- _YOUR TASK_
From the records below, output exactly the lines running from the line containing "Step 1. In the" through the line containing "Prediction: A much", and no others.

- _PROVIDED DATA_
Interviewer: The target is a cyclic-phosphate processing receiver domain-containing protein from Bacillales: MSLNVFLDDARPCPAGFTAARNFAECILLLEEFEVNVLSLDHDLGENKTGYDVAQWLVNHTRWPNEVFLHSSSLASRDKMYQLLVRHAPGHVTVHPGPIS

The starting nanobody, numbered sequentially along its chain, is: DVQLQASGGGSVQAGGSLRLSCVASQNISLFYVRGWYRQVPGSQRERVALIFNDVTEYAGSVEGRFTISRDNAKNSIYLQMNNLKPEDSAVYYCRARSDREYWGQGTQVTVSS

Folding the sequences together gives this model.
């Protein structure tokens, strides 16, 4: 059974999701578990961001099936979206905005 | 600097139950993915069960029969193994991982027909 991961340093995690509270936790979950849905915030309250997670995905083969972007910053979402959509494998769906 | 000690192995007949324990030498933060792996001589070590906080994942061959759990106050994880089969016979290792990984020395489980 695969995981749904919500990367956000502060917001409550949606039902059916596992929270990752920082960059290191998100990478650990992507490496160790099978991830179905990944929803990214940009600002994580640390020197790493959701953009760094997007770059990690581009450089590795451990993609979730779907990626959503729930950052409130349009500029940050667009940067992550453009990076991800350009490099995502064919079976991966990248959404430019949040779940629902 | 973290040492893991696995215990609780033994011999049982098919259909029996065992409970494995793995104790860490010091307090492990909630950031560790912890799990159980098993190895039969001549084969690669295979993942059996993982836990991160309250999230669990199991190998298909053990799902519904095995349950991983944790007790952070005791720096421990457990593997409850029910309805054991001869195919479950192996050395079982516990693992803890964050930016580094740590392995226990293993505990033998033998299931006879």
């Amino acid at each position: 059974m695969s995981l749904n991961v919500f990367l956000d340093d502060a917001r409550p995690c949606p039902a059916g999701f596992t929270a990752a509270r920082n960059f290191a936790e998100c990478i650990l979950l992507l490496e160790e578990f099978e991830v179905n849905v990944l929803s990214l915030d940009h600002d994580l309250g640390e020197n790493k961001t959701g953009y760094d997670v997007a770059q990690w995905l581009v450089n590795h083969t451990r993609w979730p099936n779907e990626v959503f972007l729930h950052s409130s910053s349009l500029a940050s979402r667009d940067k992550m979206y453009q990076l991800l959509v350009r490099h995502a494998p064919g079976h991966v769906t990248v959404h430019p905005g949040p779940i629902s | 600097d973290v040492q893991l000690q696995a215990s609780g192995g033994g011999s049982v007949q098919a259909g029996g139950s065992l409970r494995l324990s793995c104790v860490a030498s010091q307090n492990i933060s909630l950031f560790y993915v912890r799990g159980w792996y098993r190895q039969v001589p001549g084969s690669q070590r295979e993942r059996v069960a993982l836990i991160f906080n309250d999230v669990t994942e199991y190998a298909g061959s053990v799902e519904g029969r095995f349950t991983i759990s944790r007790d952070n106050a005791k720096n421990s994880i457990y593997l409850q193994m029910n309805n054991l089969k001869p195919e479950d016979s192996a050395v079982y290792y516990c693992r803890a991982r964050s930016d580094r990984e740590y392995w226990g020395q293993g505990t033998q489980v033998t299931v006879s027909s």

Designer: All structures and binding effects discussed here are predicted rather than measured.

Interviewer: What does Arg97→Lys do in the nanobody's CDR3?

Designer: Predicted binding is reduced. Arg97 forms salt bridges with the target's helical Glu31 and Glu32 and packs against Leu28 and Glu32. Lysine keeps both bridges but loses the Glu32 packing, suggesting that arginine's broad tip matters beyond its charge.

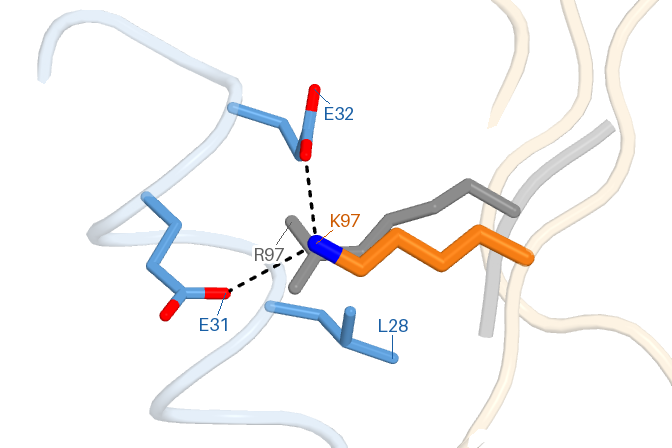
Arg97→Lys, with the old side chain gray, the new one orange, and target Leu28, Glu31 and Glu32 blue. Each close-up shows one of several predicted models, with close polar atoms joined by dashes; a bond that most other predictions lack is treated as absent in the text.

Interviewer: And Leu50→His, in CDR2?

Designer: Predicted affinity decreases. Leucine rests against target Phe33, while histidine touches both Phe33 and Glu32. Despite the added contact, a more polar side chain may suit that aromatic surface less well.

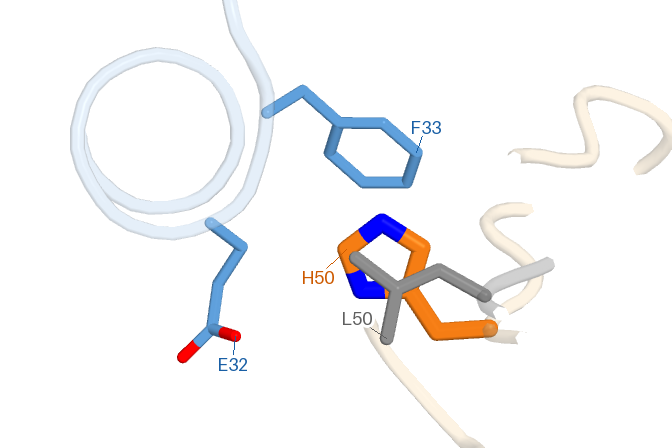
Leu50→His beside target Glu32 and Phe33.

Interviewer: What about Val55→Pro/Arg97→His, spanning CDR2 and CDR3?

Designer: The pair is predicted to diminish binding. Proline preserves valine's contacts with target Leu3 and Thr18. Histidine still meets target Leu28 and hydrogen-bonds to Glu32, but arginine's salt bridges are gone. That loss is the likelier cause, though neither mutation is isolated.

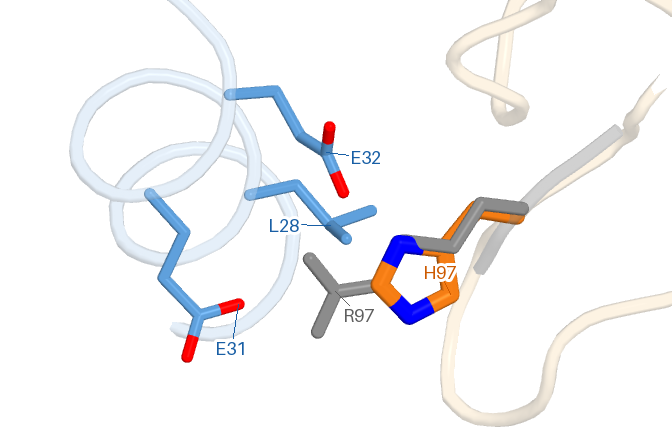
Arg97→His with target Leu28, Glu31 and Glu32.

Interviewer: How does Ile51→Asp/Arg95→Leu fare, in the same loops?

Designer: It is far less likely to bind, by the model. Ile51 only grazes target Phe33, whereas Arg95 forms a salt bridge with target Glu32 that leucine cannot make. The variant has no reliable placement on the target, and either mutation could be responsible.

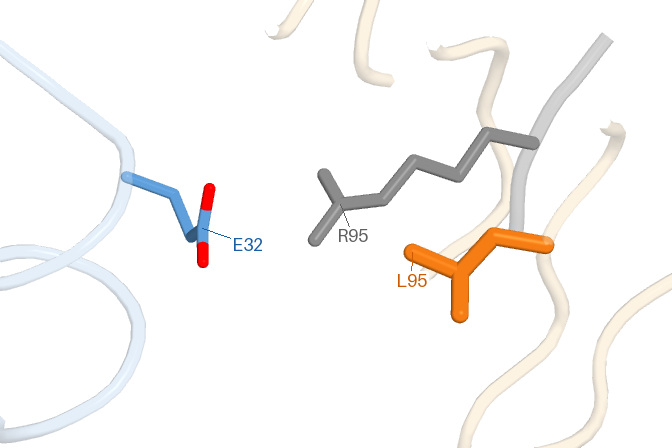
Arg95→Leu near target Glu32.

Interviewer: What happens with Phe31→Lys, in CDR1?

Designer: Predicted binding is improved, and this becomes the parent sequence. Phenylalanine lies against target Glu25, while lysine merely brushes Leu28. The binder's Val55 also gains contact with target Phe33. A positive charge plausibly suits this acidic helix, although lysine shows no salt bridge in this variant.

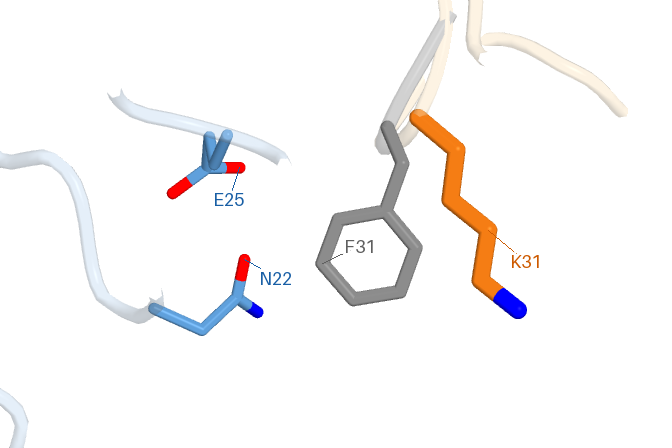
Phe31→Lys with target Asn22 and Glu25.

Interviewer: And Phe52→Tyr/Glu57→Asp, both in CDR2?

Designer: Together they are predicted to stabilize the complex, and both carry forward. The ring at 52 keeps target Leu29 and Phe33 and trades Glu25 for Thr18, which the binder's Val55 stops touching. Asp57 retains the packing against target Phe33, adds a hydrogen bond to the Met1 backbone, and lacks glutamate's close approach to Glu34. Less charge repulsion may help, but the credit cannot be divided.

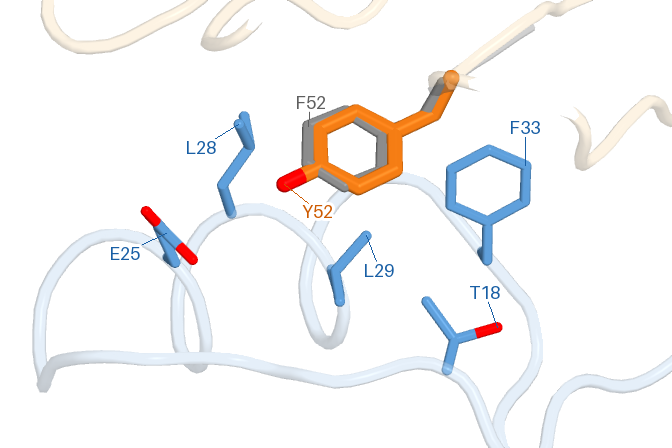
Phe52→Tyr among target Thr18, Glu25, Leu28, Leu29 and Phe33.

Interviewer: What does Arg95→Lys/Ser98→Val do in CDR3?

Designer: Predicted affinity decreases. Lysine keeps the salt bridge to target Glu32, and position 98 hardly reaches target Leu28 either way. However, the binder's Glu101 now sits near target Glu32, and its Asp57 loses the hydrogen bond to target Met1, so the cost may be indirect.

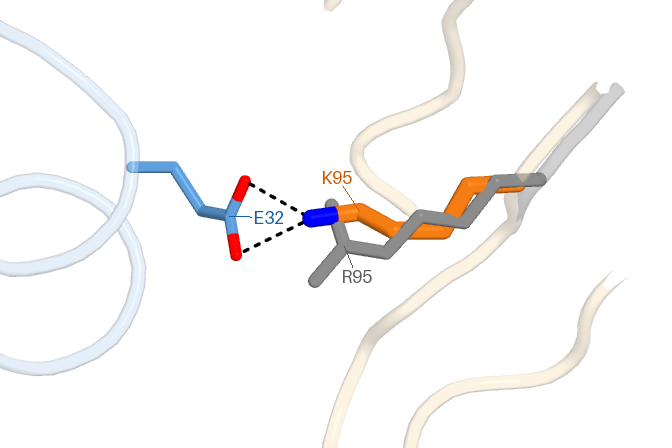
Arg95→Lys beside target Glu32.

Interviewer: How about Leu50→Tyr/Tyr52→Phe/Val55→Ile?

==

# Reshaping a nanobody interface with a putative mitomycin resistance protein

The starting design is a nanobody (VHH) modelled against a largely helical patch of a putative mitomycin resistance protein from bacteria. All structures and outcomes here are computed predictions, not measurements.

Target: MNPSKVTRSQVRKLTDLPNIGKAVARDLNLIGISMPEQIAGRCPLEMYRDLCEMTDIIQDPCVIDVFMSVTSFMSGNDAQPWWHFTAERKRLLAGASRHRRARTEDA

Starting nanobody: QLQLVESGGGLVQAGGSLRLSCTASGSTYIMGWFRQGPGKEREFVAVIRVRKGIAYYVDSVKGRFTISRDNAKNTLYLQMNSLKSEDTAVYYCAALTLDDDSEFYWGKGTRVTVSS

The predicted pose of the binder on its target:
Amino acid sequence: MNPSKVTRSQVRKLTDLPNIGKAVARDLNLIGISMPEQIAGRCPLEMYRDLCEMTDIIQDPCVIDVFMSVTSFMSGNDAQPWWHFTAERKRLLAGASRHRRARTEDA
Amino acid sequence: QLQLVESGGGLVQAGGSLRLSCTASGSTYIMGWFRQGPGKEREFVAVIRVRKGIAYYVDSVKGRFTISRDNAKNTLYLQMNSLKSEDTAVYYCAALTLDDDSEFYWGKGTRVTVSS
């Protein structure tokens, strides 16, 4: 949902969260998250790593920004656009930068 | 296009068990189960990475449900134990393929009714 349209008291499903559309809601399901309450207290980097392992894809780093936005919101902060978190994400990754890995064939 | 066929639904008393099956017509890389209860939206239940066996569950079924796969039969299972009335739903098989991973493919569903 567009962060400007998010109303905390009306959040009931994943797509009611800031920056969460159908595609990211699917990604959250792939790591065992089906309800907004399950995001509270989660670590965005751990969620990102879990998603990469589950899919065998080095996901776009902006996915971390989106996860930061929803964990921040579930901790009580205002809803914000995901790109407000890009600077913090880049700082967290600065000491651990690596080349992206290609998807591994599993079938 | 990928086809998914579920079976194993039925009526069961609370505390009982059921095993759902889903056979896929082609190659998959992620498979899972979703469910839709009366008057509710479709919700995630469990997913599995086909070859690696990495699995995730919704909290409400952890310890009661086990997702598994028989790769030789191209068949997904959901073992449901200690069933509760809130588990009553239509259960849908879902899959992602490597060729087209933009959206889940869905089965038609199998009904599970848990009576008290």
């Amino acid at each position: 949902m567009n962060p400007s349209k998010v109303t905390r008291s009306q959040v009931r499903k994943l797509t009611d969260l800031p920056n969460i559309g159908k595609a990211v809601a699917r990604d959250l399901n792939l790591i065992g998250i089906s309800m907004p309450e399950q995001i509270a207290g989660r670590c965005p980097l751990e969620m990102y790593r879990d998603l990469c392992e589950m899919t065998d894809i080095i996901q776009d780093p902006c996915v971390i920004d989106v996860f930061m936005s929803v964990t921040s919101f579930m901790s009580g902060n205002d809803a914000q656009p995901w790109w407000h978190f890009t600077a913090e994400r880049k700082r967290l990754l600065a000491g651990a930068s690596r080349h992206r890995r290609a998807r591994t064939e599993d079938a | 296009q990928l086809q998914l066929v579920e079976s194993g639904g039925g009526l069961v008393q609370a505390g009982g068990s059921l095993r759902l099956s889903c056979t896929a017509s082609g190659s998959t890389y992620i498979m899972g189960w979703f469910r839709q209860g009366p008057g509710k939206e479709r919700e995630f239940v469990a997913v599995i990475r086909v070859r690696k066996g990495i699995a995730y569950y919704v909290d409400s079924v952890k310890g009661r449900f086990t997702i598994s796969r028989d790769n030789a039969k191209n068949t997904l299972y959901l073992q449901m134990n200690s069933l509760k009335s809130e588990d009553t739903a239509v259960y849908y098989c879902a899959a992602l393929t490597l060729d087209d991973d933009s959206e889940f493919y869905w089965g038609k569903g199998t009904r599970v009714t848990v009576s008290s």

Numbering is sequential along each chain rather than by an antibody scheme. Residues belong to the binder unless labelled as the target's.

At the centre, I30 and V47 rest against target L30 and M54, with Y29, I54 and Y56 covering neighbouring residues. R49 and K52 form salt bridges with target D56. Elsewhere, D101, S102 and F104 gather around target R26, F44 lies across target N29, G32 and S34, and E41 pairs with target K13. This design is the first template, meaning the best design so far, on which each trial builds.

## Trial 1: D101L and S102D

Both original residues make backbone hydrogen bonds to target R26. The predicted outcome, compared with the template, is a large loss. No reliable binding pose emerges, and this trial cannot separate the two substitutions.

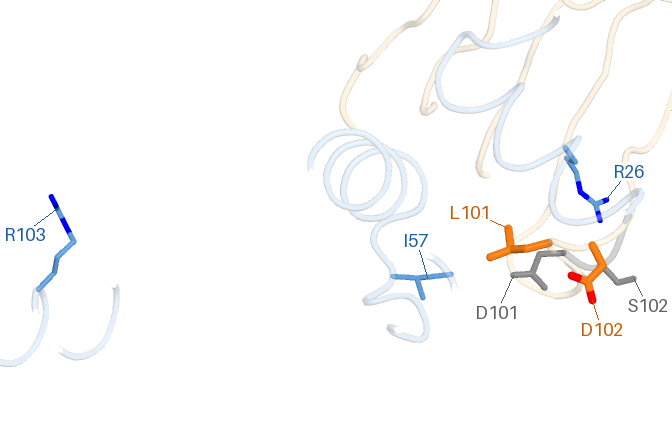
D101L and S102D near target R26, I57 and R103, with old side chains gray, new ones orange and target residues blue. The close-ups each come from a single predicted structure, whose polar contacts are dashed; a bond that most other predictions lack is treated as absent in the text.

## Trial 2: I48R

* * *

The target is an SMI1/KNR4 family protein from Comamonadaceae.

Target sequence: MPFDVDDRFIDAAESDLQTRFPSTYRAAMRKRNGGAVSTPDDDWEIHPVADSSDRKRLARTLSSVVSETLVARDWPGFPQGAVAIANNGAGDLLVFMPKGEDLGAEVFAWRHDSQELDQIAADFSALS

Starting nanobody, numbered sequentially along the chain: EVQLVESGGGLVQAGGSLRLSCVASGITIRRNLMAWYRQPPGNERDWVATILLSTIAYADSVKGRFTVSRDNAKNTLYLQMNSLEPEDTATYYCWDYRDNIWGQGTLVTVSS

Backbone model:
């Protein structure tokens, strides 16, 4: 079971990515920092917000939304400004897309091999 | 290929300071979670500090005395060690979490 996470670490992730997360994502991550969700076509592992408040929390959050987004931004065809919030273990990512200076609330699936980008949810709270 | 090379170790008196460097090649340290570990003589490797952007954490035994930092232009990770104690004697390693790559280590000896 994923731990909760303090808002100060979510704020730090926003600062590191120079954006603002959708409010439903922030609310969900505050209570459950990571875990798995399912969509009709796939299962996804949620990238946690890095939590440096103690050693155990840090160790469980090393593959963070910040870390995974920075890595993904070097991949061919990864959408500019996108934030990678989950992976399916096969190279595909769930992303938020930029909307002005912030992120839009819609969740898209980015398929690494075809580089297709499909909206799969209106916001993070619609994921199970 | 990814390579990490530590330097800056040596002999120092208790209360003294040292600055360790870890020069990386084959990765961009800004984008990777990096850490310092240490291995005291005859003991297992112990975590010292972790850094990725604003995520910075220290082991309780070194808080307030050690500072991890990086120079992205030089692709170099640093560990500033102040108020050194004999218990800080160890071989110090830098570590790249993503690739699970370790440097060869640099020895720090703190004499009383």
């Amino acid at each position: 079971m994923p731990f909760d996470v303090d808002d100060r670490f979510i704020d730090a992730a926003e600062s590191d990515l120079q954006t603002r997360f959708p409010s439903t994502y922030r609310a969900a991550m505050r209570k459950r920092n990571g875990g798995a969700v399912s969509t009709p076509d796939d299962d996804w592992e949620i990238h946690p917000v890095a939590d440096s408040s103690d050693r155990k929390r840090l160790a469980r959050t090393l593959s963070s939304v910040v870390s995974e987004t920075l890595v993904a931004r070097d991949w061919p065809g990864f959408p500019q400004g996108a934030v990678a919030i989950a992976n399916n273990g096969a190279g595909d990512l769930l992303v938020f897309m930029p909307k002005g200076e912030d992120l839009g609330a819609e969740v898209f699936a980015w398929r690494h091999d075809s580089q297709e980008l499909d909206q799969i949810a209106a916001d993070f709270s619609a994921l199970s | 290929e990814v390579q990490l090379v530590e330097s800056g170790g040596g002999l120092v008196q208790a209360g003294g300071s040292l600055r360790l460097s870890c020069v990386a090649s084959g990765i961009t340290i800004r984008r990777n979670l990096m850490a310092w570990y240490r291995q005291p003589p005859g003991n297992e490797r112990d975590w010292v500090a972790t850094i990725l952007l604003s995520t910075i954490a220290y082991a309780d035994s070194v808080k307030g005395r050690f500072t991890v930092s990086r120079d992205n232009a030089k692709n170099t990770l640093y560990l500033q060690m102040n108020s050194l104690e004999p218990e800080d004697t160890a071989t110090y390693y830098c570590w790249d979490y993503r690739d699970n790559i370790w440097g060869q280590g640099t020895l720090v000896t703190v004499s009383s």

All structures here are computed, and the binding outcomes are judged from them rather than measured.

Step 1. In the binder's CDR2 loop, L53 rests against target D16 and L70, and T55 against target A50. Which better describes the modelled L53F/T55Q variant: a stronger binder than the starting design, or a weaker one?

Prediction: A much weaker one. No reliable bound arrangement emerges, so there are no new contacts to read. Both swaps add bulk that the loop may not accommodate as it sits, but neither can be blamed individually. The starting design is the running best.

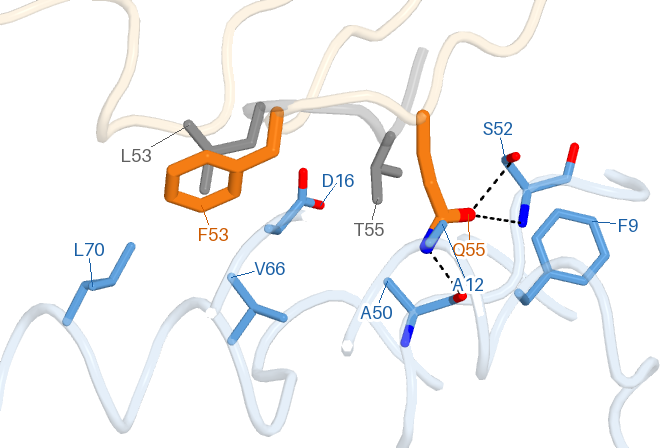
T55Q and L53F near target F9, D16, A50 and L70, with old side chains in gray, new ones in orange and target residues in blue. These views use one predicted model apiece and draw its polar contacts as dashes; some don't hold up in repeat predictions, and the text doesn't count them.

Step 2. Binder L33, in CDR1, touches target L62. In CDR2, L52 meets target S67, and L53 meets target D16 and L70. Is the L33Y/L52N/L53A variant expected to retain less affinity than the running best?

- _OUTPUT BELOW_
Step 1. In the binder's CDR2 loop, L53 rests against target D16 and L70, and T55 against target A50. Which better describes the modelled L53F/T55Q variant: a stronger binder than the starting design, or a weaker one?

Prediction: A much weaker one. No reliable bound arrangement emerges, so there are no new contacts to read. Both swaps add bulk that the loop may not accommodate as it sits, but neither can be blamed individually. The starting design is the running best.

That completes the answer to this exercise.